Your assignment
Each line from the material with the word "ribosome" in it must be copied.

Dataset excerpts
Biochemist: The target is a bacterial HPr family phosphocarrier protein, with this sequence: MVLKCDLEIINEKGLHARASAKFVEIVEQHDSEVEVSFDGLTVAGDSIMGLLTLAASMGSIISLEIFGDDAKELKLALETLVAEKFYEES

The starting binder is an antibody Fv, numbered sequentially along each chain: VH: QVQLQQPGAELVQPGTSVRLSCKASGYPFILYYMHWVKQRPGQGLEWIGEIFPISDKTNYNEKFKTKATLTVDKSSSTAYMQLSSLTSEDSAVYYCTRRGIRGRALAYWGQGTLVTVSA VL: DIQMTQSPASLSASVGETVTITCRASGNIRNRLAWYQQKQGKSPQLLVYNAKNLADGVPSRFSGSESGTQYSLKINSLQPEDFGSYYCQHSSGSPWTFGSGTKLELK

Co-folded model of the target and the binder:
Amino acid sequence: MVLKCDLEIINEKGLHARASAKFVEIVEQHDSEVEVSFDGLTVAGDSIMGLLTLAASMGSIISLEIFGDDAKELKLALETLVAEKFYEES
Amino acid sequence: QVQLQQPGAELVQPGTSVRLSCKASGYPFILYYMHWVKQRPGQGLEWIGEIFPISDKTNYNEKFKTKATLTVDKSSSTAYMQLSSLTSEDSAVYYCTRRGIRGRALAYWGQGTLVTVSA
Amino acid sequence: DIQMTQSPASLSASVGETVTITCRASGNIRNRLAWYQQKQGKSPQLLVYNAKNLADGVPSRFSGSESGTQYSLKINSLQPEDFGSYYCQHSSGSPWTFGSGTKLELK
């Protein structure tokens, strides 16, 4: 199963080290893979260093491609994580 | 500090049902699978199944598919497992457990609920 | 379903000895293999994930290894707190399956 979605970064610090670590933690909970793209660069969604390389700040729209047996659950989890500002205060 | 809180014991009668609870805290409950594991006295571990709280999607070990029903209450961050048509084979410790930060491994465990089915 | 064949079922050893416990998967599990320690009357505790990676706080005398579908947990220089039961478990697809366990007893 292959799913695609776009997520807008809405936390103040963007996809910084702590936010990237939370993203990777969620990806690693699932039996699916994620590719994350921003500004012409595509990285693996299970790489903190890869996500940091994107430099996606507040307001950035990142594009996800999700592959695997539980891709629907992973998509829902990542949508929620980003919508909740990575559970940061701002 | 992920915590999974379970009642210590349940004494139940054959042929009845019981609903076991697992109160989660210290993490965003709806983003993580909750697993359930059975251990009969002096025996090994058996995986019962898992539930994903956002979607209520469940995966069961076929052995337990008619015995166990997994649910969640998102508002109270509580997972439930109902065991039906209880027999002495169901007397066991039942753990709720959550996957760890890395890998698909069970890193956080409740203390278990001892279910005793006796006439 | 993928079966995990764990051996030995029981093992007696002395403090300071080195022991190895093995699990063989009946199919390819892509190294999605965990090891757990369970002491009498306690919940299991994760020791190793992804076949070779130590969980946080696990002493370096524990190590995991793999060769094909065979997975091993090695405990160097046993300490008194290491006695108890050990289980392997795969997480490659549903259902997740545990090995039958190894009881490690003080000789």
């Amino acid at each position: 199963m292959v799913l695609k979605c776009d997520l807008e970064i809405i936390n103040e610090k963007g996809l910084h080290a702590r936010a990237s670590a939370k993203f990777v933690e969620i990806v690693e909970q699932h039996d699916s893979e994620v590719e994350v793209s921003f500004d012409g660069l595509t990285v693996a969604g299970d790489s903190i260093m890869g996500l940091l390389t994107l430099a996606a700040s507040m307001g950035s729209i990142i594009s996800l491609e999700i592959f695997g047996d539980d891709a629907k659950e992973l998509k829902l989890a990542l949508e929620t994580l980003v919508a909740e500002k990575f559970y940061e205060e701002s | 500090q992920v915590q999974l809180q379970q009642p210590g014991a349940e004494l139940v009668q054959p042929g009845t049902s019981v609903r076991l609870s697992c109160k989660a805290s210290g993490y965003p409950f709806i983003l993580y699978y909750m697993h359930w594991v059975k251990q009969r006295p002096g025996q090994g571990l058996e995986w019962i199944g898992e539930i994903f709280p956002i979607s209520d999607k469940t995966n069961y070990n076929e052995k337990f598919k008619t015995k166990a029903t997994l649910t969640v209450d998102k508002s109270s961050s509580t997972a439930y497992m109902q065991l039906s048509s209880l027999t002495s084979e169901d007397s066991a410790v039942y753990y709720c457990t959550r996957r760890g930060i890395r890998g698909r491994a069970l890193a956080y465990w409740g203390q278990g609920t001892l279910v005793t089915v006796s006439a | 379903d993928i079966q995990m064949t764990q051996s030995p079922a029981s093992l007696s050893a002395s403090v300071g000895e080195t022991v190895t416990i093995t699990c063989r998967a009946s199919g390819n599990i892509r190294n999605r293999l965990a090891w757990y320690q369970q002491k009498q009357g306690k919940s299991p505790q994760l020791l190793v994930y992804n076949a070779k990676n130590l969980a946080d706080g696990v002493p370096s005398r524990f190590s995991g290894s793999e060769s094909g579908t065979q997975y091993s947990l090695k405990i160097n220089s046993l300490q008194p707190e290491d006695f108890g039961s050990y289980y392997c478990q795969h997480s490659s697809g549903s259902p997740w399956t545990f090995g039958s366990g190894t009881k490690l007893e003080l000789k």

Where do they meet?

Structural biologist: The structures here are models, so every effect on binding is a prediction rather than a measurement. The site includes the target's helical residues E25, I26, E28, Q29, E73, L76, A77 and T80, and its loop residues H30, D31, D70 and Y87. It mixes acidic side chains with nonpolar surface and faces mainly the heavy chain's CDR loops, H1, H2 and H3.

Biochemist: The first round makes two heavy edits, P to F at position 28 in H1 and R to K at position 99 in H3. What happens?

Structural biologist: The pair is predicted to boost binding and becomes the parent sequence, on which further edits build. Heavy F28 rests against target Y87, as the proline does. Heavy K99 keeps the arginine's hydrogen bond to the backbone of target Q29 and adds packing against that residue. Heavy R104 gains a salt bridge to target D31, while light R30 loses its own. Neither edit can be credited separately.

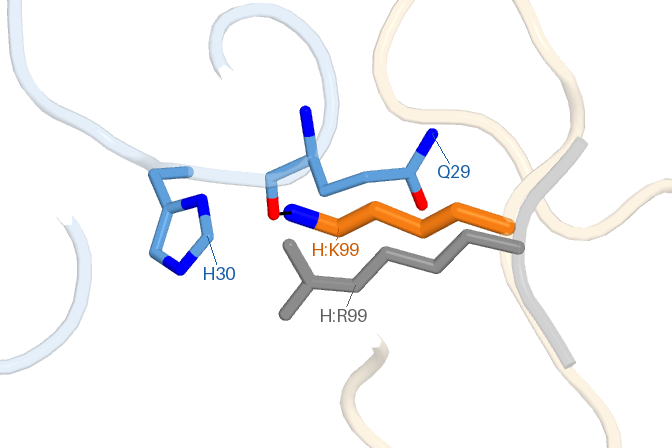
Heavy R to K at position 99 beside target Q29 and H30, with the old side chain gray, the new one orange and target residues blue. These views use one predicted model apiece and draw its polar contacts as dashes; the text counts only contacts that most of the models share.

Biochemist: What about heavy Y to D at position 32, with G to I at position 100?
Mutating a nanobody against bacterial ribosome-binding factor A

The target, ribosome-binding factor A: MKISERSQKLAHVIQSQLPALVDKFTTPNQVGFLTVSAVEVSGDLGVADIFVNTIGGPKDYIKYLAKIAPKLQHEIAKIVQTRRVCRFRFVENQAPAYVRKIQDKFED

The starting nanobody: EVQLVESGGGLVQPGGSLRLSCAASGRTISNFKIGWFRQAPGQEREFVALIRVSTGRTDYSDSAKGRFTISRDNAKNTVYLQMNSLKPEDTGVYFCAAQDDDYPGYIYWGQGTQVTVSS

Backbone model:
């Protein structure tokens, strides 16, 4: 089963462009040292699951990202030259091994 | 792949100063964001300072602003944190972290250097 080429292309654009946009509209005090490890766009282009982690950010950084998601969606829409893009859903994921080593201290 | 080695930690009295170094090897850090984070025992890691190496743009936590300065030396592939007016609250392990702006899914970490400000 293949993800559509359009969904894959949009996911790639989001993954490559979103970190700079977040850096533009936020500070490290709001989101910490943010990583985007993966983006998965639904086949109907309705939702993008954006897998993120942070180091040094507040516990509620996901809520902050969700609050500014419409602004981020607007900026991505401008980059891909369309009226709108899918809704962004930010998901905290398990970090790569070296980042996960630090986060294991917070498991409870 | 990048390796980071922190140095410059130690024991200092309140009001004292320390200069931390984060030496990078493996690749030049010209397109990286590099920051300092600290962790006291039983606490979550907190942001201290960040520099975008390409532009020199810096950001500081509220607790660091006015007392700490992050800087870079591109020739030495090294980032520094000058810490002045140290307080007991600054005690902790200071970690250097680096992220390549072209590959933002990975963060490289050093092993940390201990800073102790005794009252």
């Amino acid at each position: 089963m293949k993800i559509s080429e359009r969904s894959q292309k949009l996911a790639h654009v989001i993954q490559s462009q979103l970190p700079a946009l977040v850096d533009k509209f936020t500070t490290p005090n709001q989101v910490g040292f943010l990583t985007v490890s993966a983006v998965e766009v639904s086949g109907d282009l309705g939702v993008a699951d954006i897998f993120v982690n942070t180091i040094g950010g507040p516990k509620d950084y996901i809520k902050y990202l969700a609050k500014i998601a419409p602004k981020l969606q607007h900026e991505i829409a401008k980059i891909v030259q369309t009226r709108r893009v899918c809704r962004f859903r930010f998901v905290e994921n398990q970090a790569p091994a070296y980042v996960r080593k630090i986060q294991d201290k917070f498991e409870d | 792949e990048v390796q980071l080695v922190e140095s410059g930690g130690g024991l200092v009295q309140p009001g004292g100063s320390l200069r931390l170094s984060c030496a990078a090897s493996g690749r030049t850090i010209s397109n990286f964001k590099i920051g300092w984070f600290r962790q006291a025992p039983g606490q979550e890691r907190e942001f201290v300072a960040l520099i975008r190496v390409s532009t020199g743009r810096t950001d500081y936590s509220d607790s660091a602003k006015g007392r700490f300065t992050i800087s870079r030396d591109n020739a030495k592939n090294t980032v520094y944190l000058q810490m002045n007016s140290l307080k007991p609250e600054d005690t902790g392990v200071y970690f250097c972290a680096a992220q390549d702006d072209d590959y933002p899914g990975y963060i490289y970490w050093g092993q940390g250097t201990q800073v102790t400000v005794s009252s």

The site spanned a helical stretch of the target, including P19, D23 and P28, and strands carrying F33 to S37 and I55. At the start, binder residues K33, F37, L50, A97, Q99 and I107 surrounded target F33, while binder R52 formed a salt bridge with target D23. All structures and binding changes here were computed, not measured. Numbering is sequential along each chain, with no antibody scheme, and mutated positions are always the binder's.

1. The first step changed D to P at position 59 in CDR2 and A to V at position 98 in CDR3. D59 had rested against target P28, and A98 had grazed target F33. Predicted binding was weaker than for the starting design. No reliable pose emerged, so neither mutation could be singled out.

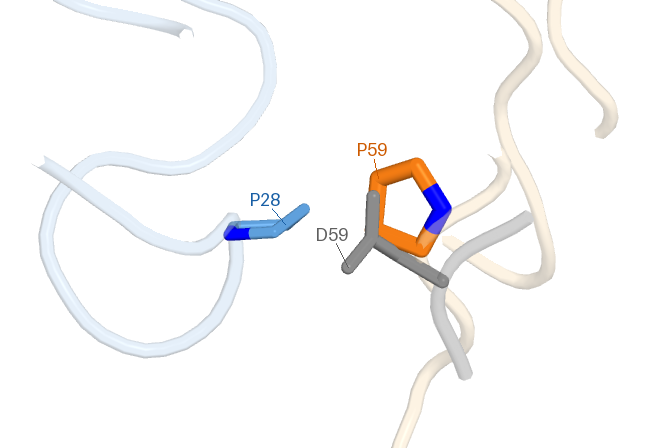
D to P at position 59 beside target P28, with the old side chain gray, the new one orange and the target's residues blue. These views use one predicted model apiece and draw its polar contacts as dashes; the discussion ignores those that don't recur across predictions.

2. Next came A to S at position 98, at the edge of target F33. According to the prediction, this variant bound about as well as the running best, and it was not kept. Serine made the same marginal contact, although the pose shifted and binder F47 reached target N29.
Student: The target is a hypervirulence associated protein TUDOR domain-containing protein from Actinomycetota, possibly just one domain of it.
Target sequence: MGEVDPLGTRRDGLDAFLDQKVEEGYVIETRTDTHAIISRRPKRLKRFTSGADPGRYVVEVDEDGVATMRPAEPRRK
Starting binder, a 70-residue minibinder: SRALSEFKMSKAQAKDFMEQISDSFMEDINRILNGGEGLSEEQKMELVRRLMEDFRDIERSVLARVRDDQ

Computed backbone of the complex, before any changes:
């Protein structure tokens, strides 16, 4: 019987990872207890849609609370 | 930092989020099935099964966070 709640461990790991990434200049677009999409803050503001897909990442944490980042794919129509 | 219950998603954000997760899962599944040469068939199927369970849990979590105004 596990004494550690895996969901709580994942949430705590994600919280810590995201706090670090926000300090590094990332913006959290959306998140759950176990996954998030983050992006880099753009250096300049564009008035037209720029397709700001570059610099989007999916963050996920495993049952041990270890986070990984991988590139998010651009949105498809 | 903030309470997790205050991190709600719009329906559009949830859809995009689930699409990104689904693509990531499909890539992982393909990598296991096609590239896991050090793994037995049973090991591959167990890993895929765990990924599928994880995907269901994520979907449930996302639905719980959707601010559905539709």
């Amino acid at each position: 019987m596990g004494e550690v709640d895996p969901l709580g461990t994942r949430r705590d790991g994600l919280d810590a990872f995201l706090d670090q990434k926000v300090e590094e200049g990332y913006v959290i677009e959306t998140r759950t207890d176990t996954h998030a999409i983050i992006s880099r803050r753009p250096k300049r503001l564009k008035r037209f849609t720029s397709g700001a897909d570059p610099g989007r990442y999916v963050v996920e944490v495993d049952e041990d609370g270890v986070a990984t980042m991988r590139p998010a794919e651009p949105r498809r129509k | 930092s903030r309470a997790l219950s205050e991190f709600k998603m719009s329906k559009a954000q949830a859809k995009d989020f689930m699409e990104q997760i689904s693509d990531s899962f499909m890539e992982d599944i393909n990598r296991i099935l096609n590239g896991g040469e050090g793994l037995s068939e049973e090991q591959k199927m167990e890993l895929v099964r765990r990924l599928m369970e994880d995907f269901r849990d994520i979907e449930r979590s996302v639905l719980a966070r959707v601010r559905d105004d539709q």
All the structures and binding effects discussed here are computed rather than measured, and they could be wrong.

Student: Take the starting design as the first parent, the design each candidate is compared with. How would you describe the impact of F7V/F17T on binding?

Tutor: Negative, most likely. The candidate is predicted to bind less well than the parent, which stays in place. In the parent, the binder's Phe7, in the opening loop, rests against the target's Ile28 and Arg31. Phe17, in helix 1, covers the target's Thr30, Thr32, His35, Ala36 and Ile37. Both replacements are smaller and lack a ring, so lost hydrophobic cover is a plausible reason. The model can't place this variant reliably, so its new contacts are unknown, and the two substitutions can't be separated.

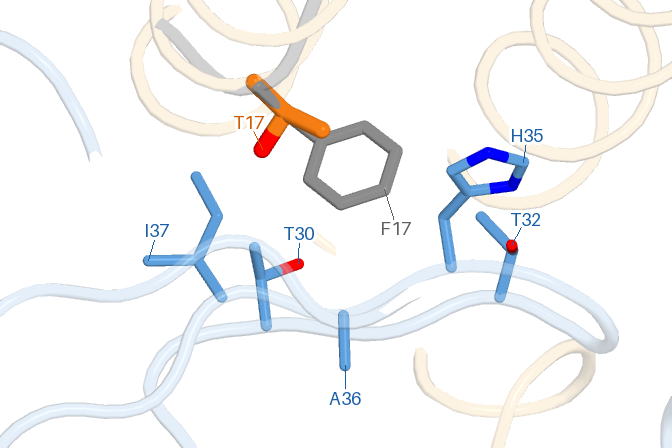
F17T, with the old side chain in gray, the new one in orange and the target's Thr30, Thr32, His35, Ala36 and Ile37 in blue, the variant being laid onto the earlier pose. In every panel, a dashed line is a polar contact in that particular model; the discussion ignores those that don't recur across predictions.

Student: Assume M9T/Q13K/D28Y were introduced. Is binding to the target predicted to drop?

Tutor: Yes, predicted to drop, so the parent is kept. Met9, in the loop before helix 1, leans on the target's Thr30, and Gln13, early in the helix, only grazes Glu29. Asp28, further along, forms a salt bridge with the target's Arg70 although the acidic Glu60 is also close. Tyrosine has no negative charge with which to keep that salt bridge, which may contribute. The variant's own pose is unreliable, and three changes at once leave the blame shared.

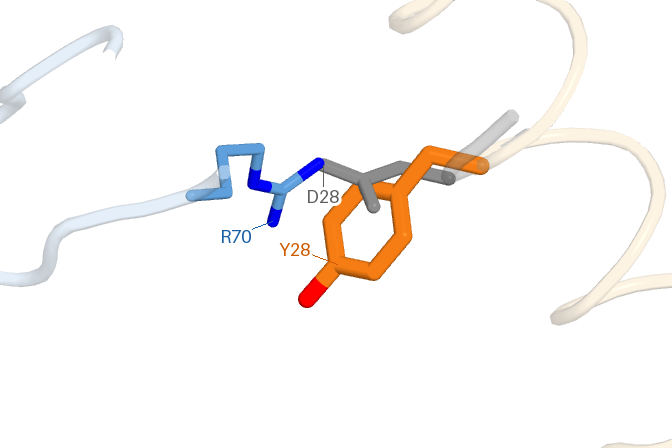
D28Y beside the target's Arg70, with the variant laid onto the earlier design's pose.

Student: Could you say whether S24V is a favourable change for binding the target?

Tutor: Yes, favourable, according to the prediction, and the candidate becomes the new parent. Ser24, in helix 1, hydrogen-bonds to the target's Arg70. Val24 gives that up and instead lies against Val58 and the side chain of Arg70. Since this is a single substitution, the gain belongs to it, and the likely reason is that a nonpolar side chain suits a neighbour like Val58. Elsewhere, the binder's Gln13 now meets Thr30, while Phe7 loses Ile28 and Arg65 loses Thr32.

Task result
Mutating a nanobody against bacterial ribosome-binding factor A
The target, ribosome-binding factor A: MKISERSQKLAHVIQSQLPALVDKFTTPNQVGFLTVSAVEVSGDLGVADIFVNTIGGPKDYIKYLAKIAPKLQHEIAKIVQTRRVCRFRFVENQAPAYVRKIQDKFED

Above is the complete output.